叶青梧去南砚和子苏房里看了一圈回来就进了寝室,寝室里也有一套文房四宝,写写画画又是半夜,夏至只记得叶青梧睡下的时候都已经是三更天了。
翌日,巳时未到,叶青梧再次带着南砚与子苏出了宫,多日来,京城上至达官贵族,下至黎民百姓都自觉的不再穿白衣,从白衣药馆的白衣姑娘,到白衣书馆的白衣先生,他们自认自己穿不出这一身白衣的风骨。
从马车上跳下来是一处书院,前些天在书馆出现的不少人都来了这里,今日是书院开门的第一天,不过,不是招收学生,而是招收先生。

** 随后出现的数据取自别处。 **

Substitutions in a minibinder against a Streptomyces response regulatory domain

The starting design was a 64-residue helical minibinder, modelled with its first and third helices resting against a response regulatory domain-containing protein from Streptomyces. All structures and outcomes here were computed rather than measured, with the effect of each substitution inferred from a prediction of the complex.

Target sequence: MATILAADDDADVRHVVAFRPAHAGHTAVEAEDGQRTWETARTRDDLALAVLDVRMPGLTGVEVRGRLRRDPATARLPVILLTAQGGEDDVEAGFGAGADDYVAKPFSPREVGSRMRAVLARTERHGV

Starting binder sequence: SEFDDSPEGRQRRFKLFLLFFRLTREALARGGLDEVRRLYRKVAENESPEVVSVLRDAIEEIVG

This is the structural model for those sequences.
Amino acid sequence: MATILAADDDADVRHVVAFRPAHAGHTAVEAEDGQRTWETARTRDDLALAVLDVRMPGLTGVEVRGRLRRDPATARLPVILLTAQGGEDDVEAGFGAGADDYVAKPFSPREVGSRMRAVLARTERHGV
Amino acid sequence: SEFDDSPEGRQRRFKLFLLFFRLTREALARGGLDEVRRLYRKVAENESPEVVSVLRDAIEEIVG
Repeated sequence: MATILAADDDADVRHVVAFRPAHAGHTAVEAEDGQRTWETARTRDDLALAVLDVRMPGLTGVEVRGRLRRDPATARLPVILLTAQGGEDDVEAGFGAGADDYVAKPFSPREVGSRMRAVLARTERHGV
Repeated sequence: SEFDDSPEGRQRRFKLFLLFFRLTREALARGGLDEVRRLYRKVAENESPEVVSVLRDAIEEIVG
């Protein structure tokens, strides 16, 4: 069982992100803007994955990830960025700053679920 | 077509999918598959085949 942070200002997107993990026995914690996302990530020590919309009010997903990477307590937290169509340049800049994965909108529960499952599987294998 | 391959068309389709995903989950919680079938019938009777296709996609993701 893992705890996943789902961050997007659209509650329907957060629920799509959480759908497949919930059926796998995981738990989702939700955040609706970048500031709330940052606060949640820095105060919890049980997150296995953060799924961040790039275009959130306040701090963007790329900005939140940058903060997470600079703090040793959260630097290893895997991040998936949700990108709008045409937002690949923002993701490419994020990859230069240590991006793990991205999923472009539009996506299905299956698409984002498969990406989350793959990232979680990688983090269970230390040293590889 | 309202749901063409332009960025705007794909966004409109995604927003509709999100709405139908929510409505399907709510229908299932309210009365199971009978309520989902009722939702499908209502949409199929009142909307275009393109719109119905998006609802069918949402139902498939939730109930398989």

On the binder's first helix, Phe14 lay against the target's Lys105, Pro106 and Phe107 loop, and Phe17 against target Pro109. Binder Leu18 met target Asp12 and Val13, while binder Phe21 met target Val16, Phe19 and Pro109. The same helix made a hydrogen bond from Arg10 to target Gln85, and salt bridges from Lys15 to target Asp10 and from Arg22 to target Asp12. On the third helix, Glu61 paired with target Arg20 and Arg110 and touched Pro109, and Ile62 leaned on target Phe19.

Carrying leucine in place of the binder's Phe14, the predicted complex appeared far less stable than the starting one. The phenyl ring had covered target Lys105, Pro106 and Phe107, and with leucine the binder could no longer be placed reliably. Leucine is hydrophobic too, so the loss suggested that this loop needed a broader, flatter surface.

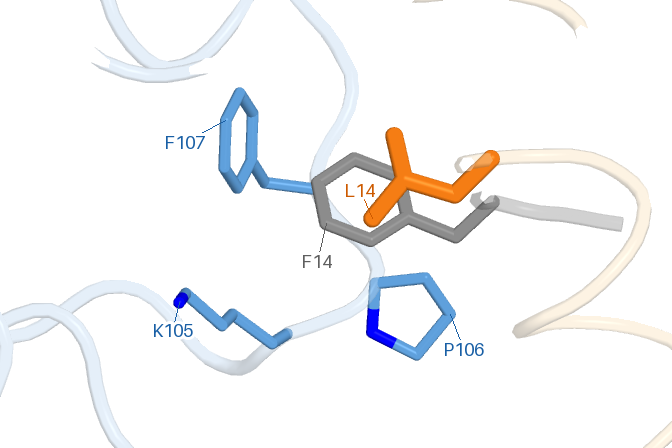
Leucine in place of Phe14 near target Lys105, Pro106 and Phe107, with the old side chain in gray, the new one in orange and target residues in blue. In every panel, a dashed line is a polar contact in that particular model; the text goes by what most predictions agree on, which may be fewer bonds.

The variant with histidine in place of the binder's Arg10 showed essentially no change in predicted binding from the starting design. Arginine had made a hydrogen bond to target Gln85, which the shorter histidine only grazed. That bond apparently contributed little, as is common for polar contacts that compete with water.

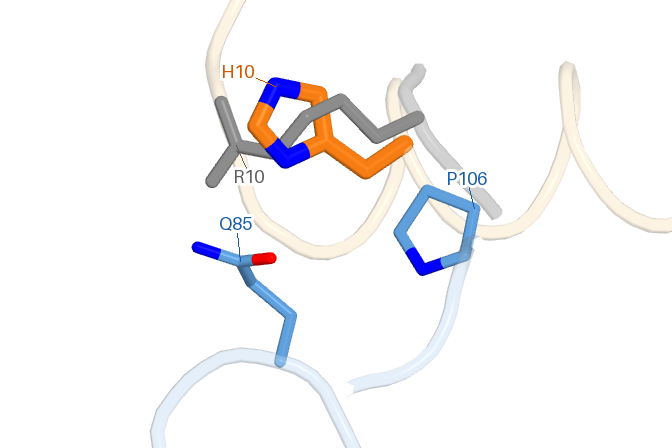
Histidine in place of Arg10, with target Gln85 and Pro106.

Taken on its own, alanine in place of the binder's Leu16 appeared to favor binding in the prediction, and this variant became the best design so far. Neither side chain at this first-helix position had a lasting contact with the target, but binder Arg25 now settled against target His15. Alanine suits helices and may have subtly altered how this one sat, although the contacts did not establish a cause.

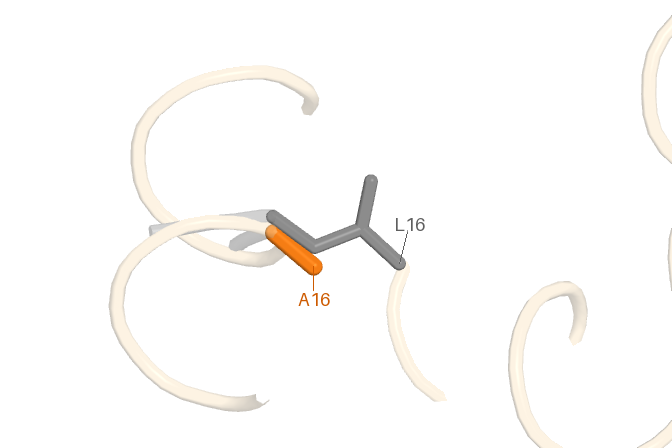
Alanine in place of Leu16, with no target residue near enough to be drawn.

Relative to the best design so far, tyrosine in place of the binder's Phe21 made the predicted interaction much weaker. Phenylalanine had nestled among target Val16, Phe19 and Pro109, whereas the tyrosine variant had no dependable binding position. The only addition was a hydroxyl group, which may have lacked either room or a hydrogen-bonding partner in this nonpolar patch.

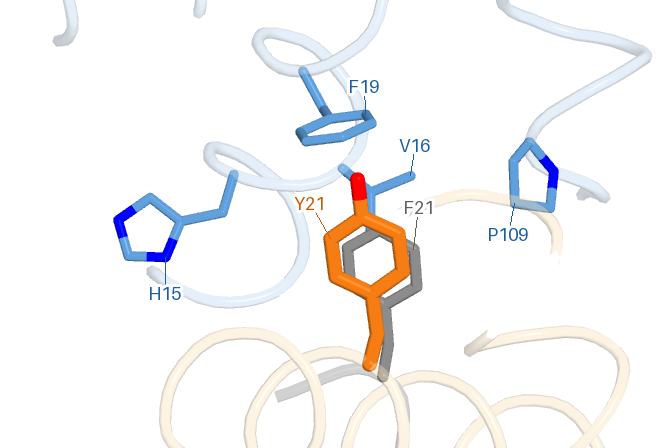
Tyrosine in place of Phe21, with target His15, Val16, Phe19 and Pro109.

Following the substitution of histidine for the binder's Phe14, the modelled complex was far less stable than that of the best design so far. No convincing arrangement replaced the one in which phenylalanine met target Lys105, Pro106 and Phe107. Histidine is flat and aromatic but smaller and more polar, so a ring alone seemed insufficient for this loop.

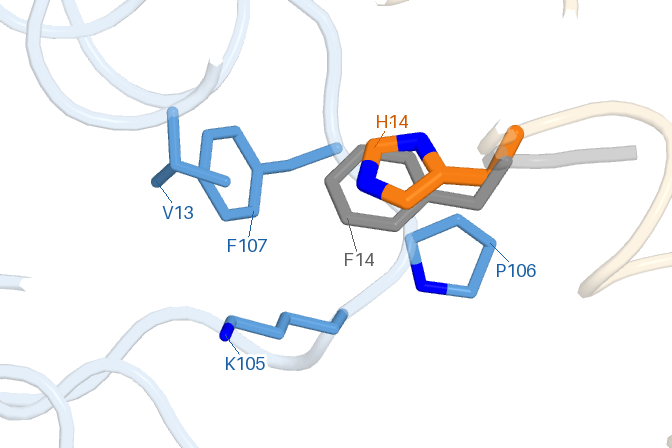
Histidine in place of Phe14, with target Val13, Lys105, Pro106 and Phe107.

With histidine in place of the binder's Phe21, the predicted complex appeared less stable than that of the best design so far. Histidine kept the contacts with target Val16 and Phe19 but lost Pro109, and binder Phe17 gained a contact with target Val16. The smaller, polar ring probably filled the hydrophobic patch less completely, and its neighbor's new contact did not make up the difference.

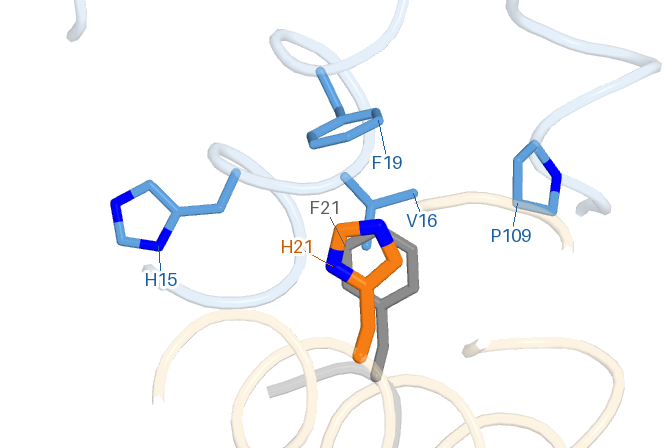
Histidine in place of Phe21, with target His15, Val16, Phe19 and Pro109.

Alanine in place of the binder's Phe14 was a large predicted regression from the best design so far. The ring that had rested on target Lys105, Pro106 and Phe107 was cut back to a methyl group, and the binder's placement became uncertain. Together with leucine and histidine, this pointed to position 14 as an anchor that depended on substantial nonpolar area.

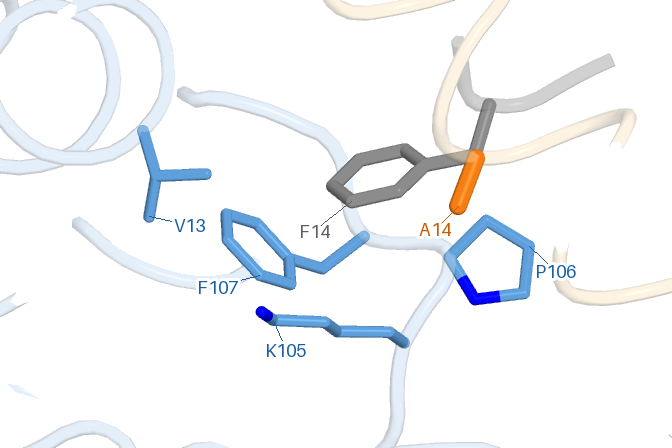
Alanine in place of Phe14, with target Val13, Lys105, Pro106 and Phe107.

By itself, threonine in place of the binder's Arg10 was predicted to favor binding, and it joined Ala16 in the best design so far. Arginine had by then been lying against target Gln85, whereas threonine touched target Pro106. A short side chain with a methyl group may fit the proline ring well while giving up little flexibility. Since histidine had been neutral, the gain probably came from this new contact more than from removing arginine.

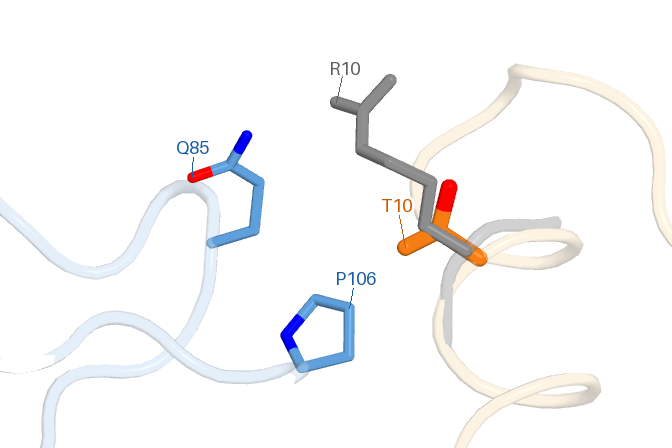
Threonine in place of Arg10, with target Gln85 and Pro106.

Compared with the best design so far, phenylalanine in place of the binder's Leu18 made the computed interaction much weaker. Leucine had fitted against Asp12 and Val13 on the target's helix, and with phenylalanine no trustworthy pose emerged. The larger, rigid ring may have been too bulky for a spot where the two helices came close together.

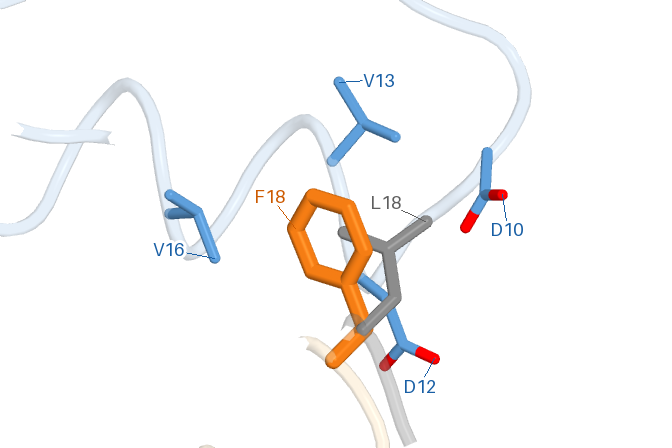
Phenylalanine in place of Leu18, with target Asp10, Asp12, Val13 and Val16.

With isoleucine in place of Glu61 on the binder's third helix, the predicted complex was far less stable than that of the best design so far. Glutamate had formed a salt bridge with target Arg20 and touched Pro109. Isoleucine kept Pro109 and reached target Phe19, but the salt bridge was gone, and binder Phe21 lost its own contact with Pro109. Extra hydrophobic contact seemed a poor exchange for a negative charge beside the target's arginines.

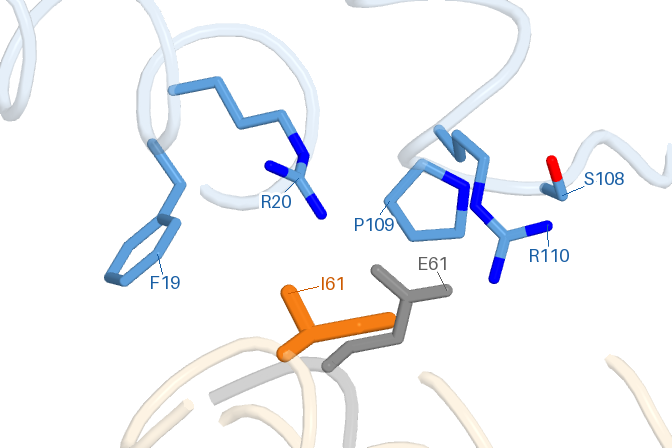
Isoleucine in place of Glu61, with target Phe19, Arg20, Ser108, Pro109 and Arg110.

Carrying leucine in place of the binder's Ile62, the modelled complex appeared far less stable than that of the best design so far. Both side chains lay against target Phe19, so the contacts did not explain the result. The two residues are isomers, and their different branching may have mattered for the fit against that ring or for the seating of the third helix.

巳时三刻,书院的大门口已经排了长长的一队,各人手里都拿着一块牌子,上面写着编号,届时对号入座。
待编号发放完毕,叶青梧站在了书院中央的台子上,高声道:“大家不必觉得奇怪,门外的告示上已经写清楚了,今日是招收先生,招收二字应当很清楚,这白衣书院,不是谁都能进来做先生的。先生的考核有三项,大家可有异议吗?”
当然有异议!
对于书院,从来都是请德高望重的老先生来讲学,至于考核,更是从未有过的现象,一石激起千层浪,叶青梧一语说完,下面就像炸开了锅一样,众说纷纭。
叶青梧手中折扇轻轻拍了拍,笑道:“各位都觉得自己学问做的好,可据我所知,有人会教授学生,有人不会教授学生,于是,这就是考核的意义所在了,既然大家都没有异议,考核就开始吧。”
她利用没人上来说话而装作看不出,手中折扇一挥,示意方智等人立刻安排。
在列的各位并不是都有功名在身的,但是他们并没有想到,他们会像当年的科考一样,再次坐在考试房里,由叶青朗等人亲自监考,发放白纸开始答题。
第一场的考核总共也就是一道,是一道看似很大的题,就在这些人的隔壁,摆着两张桌子,南砚与子苏也在答题。
何为家?何为国?
笔声沙沙,尽管众人多有不解,可也依然用心答题,不过,叶青朗却眉头紧锁,只是夫子考核而已,用得着出这种题吗?
考核不分时间,只要觉得答好了,就可以离开,时间不限,当然,如果觉得没答好便可继续答题,时间也不限。
第二场考核是在下午,仍然只有一道题。
何为民?何为生?
是夜,叶青梧和南砚亲自坐在书房里翻看那些人交上来的答卷,再次让叶青朗大惑不解,这种事大可以交给他去做,可叶青梧没有。
“娘亲,你为何不看我和哥哥做的答案?”子苏百无聊赖的看着忙碌的叶青朗和南砚,口里嚼着桂花糕,小腿也烦躁的踢来踢去。
叶青梧笑笑,摸摸她的头,“你的答案,我不用看也知道。”
她自己教出来的孩子,自己还能不懂吗?更何况,今天两人答题时,她就在身边。
南砚也笑了笑,将一张卷子放到叶青梧面前,“娘亲,你看这个。”
叶青梧扫了一眼题头,上面写着考核人的名字,沈凡。
“大家为国,是为一个天下,由无数百姓的小家组成。古人讲,修身、齐家、治国、平天下,依小生看,国不安,则家不安,当先大家后小家,天下若平,方可能治,国安方民安,民安则国泰……”
叶青梧挑挑眉,朝南砚笑道:“你觉得如何?”
南砚翻了翻,将一份卷子从里面抽出来,“娘亲,儿子以前听娘亲讲过名将霍去病的故事,他曾说过,匈奴不灭,何以家为,依儿子看,国不安,何为家?若国动荡不安,则家不能安,有和没有,又有何意?”